**Data extracts**:
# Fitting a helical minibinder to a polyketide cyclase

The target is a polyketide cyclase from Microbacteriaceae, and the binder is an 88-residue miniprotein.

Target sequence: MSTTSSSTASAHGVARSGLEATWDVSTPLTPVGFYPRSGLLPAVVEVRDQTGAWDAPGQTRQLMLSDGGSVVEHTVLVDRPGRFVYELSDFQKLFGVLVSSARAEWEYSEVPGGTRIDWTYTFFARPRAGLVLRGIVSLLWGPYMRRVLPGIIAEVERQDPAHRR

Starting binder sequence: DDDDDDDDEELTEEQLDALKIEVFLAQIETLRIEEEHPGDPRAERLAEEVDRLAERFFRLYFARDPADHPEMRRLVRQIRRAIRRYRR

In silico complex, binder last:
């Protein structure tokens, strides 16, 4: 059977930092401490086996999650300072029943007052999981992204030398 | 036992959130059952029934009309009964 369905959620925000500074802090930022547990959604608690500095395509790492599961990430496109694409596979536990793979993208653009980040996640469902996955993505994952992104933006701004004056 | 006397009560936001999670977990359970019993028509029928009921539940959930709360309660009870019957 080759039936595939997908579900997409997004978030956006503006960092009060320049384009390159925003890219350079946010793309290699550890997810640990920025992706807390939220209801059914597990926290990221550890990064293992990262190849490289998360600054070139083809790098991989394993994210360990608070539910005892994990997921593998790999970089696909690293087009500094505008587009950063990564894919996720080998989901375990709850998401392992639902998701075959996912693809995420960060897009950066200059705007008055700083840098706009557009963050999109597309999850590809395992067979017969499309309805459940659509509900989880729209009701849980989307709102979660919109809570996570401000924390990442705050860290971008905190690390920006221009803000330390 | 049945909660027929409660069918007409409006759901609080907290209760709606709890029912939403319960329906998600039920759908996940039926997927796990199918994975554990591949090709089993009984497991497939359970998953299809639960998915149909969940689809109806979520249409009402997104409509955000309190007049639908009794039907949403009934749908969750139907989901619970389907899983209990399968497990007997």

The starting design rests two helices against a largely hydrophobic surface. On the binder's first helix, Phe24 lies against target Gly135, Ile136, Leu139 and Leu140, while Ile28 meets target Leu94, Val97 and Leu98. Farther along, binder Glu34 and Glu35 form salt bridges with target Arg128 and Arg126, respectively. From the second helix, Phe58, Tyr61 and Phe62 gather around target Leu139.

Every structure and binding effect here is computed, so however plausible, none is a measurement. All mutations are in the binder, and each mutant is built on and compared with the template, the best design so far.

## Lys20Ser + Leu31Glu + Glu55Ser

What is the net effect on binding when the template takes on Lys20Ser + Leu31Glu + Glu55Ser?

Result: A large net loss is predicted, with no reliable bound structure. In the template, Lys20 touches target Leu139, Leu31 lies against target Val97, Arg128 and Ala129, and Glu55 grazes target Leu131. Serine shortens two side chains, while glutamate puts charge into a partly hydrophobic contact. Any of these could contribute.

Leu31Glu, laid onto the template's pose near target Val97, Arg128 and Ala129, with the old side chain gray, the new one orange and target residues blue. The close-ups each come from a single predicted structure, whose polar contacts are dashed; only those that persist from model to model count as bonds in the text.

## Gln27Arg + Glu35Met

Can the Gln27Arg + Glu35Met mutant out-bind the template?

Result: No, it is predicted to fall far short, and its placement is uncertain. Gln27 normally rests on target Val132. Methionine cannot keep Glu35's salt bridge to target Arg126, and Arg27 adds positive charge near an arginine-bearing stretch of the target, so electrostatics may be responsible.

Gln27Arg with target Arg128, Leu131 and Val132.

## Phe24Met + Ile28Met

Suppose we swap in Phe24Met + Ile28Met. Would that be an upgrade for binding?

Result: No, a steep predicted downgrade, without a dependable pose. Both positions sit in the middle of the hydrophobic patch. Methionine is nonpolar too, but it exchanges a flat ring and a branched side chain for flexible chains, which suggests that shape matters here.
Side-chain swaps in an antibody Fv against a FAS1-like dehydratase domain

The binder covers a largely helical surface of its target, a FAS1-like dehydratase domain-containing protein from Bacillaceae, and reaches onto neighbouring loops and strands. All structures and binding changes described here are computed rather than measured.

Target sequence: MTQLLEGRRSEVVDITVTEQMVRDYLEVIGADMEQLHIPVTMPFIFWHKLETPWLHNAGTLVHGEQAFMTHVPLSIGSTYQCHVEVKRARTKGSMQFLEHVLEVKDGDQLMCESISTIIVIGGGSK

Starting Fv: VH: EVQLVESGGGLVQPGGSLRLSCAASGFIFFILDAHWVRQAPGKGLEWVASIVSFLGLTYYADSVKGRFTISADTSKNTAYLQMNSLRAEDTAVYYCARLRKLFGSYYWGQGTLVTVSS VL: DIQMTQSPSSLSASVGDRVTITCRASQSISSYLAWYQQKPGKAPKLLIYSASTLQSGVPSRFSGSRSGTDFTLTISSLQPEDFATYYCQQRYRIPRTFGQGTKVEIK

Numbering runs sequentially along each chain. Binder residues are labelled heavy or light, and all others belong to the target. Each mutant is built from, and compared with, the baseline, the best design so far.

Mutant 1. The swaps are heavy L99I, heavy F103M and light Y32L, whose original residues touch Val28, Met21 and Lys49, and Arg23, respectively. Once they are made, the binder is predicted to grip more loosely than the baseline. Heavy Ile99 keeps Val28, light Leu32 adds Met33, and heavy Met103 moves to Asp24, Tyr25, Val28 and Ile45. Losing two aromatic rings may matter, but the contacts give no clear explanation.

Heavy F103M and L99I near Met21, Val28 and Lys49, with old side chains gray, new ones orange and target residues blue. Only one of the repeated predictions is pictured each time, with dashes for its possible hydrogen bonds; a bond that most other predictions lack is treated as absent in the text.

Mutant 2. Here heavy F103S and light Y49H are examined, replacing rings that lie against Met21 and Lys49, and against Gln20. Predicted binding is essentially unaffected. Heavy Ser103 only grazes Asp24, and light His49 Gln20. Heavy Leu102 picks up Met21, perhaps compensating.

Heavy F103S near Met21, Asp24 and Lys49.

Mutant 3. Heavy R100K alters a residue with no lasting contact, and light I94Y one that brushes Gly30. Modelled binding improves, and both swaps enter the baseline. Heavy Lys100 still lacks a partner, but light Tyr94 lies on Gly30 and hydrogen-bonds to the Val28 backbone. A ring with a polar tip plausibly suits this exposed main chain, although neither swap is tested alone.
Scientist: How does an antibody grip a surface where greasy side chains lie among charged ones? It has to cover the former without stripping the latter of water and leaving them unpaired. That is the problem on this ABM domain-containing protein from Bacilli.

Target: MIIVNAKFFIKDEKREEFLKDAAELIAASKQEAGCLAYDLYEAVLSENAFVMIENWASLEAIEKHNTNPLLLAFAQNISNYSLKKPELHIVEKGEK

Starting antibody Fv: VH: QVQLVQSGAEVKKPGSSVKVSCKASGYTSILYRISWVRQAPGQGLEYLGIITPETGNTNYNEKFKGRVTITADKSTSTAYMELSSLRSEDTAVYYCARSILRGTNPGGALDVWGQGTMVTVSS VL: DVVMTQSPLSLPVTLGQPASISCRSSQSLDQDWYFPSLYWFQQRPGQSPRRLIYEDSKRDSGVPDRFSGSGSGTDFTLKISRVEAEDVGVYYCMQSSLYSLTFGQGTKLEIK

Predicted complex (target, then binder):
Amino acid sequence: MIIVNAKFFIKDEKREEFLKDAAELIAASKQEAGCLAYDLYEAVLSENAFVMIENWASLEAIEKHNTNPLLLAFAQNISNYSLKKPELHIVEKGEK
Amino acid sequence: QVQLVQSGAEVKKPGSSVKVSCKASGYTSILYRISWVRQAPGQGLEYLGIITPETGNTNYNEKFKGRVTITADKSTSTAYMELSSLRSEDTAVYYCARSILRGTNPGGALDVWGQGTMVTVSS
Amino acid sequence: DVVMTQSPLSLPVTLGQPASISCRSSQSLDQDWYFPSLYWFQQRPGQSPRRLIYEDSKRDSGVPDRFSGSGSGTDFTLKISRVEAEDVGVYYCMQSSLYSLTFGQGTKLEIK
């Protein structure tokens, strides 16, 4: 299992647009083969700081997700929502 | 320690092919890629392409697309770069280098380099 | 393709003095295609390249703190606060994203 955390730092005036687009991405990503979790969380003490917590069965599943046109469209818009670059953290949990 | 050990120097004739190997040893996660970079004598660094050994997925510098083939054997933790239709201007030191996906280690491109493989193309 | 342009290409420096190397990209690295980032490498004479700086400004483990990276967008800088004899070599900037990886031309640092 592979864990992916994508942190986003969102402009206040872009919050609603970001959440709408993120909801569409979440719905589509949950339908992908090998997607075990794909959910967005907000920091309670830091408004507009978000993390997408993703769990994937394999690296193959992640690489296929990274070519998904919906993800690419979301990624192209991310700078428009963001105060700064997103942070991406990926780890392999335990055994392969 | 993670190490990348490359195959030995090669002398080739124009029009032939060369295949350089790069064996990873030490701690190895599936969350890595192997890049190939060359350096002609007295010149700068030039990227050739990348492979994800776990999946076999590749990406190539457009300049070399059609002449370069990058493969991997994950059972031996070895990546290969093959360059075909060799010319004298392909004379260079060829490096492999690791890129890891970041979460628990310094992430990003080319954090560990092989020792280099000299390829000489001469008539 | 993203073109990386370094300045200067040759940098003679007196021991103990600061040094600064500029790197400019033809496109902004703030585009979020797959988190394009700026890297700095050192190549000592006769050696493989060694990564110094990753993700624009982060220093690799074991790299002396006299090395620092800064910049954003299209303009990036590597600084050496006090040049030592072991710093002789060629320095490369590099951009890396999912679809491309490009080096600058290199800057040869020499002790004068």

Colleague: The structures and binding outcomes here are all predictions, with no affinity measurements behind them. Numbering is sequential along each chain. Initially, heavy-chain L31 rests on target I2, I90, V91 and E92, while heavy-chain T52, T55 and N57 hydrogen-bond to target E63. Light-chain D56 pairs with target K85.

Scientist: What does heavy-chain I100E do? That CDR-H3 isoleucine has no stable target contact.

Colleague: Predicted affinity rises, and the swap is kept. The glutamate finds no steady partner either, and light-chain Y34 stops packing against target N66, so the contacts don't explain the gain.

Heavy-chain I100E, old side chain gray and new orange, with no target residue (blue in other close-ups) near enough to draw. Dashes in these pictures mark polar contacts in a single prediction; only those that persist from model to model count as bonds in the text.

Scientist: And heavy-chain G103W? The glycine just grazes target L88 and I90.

**Problem details**: Look above for the line that contains "Can the Gln27Arg". Starting there, transcribe every line exactly until you have copied the line that contains "## Phe24Met + Ile28Met".

**Output**:
Can the Gln27Arg + Glu35Met mutant out-bind the template?

Result: No, it is predicted to fall far short, and its placement is uncertain. Gln27 normally rests on target Val132. Methionine cannot keep Glu35's salt bridge to target Arg126, and Arg27 adds positive charge near an arginine-bearing stretch of the target, so electrostatics may be responsible.

Gln27Arg with target Arg128, Leu131 and Val132.

## Phe24Met + Ile28Met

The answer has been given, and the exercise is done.